• What is being asked:
Look for "lies" in every line of the listing. Copy the lines that have it.

• Records shown:
↓
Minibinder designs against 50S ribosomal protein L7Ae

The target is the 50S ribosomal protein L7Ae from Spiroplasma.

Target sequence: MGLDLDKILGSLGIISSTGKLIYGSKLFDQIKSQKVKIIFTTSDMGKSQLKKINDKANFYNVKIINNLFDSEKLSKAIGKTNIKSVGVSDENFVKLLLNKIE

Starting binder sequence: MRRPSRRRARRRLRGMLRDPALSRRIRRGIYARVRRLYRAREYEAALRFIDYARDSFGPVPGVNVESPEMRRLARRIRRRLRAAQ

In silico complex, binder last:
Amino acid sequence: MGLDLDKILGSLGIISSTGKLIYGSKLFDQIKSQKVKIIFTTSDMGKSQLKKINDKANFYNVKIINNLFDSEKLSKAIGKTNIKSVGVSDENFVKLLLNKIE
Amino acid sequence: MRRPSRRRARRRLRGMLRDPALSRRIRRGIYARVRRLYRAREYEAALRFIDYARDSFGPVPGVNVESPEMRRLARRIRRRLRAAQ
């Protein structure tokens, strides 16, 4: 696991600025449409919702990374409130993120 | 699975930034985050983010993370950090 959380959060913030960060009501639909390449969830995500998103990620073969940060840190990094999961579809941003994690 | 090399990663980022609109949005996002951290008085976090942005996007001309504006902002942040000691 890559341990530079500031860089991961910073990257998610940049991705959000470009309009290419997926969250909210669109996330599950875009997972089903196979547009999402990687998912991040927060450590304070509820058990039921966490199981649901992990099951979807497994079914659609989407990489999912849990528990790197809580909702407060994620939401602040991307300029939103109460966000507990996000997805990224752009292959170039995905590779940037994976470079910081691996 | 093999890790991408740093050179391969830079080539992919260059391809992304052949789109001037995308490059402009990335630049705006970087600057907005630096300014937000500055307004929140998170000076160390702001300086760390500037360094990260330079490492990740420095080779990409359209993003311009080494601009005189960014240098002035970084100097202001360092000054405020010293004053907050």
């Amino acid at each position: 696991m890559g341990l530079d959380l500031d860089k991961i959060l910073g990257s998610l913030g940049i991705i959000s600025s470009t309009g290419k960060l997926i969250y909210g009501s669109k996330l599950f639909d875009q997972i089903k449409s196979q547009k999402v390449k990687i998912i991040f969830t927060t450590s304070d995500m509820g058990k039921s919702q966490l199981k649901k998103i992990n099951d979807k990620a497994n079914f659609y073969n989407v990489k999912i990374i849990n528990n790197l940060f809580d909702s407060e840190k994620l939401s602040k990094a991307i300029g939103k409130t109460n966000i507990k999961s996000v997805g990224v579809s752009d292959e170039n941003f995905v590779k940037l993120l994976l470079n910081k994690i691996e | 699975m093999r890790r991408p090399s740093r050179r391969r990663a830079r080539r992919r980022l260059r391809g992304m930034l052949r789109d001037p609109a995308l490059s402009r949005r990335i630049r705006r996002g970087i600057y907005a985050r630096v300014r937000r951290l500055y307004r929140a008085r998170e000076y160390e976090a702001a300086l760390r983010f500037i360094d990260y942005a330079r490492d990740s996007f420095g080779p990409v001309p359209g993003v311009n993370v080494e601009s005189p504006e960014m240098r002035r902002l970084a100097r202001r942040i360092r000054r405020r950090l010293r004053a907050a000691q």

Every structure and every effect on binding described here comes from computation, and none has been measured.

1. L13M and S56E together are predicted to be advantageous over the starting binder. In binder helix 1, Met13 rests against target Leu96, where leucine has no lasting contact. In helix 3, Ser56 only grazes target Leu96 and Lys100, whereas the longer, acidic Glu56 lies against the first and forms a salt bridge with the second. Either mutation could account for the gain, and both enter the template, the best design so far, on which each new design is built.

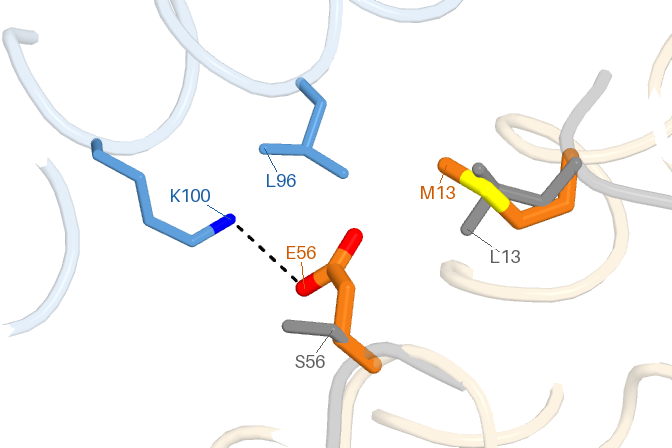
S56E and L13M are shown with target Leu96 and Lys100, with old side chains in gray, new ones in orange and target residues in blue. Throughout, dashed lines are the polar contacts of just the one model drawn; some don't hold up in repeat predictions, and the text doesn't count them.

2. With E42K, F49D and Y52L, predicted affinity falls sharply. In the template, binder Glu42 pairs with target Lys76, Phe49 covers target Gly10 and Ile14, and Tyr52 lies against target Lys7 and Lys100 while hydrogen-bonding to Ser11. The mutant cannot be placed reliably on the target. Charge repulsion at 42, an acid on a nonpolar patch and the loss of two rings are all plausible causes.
↑
• Task solution:
1. L13M and S56E together are predicted to be advantageous over the starting binder. In binder helix 1, Met13 rests against target Leu96, where leucine has no lasting contact. In helix 3, Ser56 only grazes target Leu96 and Lys100, whereas the longer, acidic Glu56 lies against the first and forms a salt bridge with the second. Either mutation could account for the gain, and both enter the template, the best design so far, on which each new design is built.
2. With E42K, F49D and Y52L, predicted affinity falls sharply. In the template, binder Glu42 pairs with target Lys76, Phe49 covers target Gly10 and Ile14, and Tyr52 lies against target Lys7 and Lys100 while hydrogen-bonding to Ser11. The mutant cannot be placed reliably on the target. Charge repulsion at 42, an acid on a nonpolar patch and the loss of two rings are all plausible causes.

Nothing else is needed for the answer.